[Dominant autosomal humeroperoneal syndrome with early contractures and cardiomyopathy (Emery-Dreifuss syndrome)].

At least seven members of a family coming from southern Germany (Franconia) have manifested Emery-Dreifuss syndrome within four generations. This syndrome is characterized by slowly progressing atrophic pareses, generally in a humeroperoneal distribution, premature joint contracture, and cardiomyopathy with reduction of functional capacity. Up to now four members of this family have died from cardiac causes between the age of 39 and 46 years. Three family members have now been thoroughly examined; they showed typical muscular atrophies and contractures. The two older patients were diagnosed as having a cardiomyopathy with a complete atrioventricular block and ventricular tachycardia. Electromyographic and histological findings indicate a primary neurogenic process.

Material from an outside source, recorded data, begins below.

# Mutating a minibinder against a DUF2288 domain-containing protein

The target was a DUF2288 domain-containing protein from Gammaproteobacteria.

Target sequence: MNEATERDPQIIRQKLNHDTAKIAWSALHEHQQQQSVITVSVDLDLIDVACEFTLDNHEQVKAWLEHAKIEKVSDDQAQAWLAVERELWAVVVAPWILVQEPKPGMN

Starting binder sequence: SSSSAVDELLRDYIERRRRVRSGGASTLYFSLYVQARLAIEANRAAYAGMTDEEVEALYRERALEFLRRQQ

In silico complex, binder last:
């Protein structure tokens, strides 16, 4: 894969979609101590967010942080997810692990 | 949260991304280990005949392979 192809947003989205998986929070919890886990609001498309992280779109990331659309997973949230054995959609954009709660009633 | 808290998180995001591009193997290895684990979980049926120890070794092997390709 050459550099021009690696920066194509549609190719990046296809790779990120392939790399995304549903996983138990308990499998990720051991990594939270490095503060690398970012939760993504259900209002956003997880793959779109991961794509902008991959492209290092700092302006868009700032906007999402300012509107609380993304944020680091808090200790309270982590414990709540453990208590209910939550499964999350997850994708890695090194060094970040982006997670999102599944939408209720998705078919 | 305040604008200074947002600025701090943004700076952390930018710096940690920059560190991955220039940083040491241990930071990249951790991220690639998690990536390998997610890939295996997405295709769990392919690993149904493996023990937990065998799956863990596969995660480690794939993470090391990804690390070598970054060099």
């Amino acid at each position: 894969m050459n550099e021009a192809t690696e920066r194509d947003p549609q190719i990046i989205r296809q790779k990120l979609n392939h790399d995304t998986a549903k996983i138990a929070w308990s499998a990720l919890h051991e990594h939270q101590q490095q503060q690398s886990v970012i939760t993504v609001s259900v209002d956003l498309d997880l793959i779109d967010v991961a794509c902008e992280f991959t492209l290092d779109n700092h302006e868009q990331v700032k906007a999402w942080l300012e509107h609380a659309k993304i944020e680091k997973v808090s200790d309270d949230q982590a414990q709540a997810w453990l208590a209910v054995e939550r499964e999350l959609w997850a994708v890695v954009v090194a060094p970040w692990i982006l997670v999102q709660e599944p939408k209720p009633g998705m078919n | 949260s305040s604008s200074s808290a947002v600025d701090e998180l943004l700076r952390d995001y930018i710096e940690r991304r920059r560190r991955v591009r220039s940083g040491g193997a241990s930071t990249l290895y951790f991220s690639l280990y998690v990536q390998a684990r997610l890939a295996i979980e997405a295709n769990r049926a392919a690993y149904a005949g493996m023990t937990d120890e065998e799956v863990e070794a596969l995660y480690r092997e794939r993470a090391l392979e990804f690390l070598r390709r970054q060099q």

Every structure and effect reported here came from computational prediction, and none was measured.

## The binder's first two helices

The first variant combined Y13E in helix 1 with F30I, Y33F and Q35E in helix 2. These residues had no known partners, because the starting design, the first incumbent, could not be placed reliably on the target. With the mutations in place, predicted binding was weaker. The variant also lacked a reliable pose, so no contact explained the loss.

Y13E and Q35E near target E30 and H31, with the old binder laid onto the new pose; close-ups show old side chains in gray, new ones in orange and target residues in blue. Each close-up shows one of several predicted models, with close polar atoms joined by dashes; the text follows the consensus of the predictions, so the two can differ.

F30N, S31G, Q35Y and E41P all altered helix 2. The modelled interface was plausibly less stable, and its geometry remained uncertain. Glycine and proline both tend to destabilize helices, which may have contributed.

Regular cardiological examinations combined with effective therapy (for example, implantation of a cardiac pacemaker and treatment with antiarrhythmic drugs) will be necessary in treating the serious arrhythmias. Progressive myocardial insufficiency required heart transplantation in one of our patients, which was successfully performed. Macroscopic and microscopic examination of the explanted heart showed a dilatative cardiomyopathy with hypertrophy and dilatation of both atria and ventricles, differences in the diameters of individual heart muscle cells, and a predominately focal interstitial fibrosis.